━━ Exercise data

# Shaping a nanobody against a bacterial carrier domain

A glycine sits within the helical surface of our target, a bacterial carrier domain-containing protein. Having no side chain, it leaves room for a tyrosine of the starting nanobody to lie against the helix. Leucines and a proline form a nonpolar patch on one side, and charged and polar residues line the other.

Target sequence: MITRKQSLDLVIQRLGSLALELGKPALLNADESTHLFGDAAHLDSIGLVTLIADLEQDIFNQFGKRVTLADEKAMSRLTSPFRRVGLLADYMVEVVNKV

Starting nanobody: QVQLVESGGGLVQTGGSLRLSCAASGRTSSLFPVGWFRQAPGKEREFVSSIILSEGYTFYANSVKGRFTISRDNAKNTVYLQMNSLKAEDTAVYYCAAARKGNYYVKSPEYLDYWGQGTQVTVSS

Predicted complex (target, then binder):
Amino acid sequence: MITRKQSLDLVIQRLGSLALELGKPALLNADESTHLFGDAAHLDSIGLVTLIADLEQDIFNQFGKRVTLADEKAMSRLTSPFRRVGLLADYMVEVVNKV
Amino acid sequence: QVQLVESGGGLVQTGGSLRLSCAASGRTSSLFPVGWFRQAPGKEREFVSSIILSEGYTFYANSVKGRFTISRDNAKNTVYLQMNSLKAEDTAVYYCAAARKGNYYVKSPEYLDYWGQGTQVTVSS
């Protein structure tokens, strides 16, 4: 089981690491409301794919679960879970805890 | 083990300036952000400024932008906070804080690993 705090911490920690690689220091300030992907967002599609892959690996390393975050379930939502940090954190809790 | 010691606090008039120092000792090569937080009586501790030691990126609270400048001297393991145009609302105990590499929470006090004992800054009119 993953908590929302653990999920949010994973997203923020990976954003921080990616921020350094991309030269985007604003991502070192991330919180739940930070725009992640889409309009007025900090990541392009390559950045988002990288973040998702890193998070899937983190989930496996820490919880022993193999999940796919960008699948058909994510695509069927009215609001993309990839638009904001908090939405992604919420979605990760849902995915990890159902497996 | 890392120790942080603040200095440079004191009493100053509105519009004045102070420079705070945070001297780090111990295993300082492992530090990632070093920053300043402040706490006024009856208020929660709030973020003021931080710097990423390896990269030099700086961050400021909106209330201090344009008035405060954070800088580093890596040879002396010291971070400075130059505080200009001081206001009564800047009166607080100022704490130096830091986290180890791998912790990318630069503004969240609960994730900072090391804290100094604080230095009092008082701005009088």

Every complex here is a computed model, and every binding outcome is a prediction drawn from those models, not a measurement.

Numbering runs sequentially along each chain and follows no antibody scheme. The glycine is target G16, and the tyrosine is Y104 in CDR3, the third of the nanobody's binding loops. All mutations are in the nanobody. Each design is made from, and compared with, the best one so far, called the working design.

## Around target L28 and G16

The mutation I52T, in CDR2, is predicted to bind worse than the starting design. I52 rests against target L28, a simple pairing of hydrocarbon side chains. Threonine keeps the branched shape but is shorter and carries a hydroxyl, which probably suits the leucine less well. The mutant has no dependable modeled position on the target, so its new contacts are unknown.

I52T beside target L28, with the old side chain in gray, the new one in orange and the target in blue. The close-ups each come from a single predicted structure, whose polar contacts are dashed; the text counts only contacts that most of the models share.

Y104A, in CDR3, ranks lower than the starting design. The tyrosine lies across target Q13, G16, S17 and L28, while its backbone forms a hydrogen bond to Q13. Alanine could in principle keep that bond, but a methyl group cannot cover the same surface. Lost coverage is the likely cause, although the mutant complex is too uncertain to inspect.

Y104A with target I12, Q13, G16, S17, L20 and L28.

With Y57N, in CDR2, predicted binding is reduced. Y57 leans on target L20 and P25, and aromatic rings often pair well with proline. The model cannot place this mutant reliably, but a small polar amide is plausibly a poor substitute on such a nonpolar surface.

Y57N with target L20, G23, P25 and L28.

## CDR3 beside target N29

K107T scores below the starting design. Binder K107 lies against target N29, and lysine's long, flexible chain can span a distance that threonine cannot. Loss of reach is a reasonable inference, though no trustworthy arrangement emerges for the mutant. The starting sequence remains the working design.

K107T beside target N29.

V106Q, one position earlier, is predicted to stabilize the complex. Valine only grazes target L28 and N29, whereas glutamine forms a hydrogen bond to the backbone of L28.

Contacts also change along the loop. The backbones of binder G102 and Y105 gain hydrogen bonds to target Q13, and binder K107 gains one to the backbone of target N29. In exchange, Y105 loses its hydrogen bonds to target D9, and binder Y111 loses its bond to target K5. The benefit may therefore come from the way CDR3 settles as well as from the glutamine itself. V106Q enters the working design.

━━━━

▸ Activity:
Your answer should be every entry above, repeated exactly.

▸ Response area:
# Shaping a nanobody against a bacterial carrier domain

A glycine sits within the helical surface of our target, a bacterial carrier domain-containing protein. Having no side chain, it leaves room for a tyrosine of the starting nanobody to lie against the helix. Leucines and a proline form a nonpolar patch on one side, and charged and polar residues line the other.

Target sequence: MITRKQSLDLVIQRLGSLALELGKPALLNADESTHLFGDAAHLDSIGLVTLIADLEQDIFNQFGKRVTLADEKAMSRLTSPFRRVGLLADYMVEVVNKV

Starting nanobody: QVQLVESGGGLVQTGGSLRLSCAASGRTSSLFPVGWFRQAPGKEREFVSSIILSEGYTFYANSVKGRFTISRDNAKNTVYLQMNSLKAEDTAVYYCAAARKGNYYVKSPEYLDYWGQGTQVTVSS

Predicted complex (target, then binder):
Amino acid sequence: MITRKQSLDLVIQRLGSLALELGKPALLNADESTHLFGDAAHLDSIGLVTLIADLEQDIFNQFGKRVTLADEKAMSRLTSPFRRVGLLADYMVEVVNKV
Amino acid sequence: QVQLVESGGGLVQTGGSLRLSCAASGRTSSLFPVGWFRQAPGKEREFVSSIILSEGYTFYANSVKGRFTISRDNAKNTVYLQMNSLKAEDTAVYYCAAARKGNYYVKSPEYLDYWGQGTQVTVSS
């Protein structure tokens, strides 16, 4: 089981690491409301794919679960879970805890 | 083990300036952000400024932008906070804080690993 705090911490920690690689220091300030992907967002599609892959690996390393975050379930939502940090954190809790 | 010691606090008039120092000792090569937080009586501790030691990126609270400048001297393991145009609302105990590499929470006090004992800054009119 993953908590929302653990999920949010994973997203923020990976954003921080990616921020350094991309030269985007604003991502070192991330919180739940930070725009992640889409309009007025900090990541392009390559950045988002990288973040998702890193998070899937983190989930496996820490919880022993193999999940796919960008699948058909994510695509069927009215609001993309990839638009904001908090939405992604919420979605990760849902995915990890159902497996 | 890392120790942080603040200095440079004191009493100053509105519009004045102070420079705070945070001297780090111990295993300082492992530090990632070093920053300043402040706490006024009856208020929660709030973020003021931080710097990423390896990269030099700086961050400021909106209330201090344009008035405060954070800088580093890596040879002396010291971070400075130059505080200009001081206001009564800047009166607080100022704490130096830091986290180890791998912790990318630069503004969240609960994730900072090391804290100094604080230095009092008082701005009088």

Every complex here is a computed model, and every binding outcome is a prediction drawn from those models, not a measurement.

Numbering runs sequentially along each chain and follows no antibody scheme. The glycine is target G16, and the tyrosine is Y104 in CDR3, the third of the nanobody's binding loops. All mutations are in the nanobody. Each design is made from, and compared with, the best one so far, called the working design.

## Around target L28 and G16

The mutation I52T, in CDR2, is predicted to bind worse than the starting design. I52 rests against target L28, a simple pairing of hydrocarbon side chains. Threonine keeps the branched shape but is shorter and carries a hydroxyl, which probably suits the leucine less well. The mutant has no dependable modeled position on the target, so its new contacts are unknown.

I52T beside target L28, with the old side chain in gray, the new one in orange and the target in blue. The close-ups each come from a single predicted structure, whose polar contacts are dashed; the text counts only contacts that most of the models share.

Y104A, in CDR3, ranks lower than the starting design. The tyrosine lies across target Q13, G16, S17 and L28, while its backbone forms a hydrogen bond to Q13. Alanine could in principle keep that bond, but a methyl group cannot cover the same surface. Lost coverage is the likely cause, although the mutant complex is too uncertain to inspect.

Y104A with target I12, Q13, G16, S17, L20 and L28.

With Y57N, in CDR2, predicted binding is reduced. Y57 leans on target L20 and P25, and aromatic rings often pair well with proline. The model cannot place this mutant reliably, but a small polar amide is plausibly a poor substitute on such a nonpolar surface.

Y57N with target L20, G23, P25 and L28.

## CDR3 beside target N29

K107T scores below the starting design. Binder K107 lies against target N29, and lysine's long, flexible chain can span a distance that threonine cannot. Loss of reach is a reasonable inference, though no trustworthy arrangement emerges for the mutant. The starting sequence remains the working design.

K107T beside target N29.

V106Q, one position earlier, is predicted to stabilize the complex. Valine only grazes target L28 and N29, whereas glutamine forms a hydrogen bond to the backbone of L28.

Contacts also change along the loop. The backbones of binder G102 and Y105 gain hydrogen bonds to target Q13, and binder K107 gains one to the backbone of target N29. In exchange, Y105 loses its hydrogen bonds to target D9, and binder Y111 loses its bond to target K5. The benefit may therefore come from the way CDR3 settles as well as from the glutamine itself. V106Q enters the working design.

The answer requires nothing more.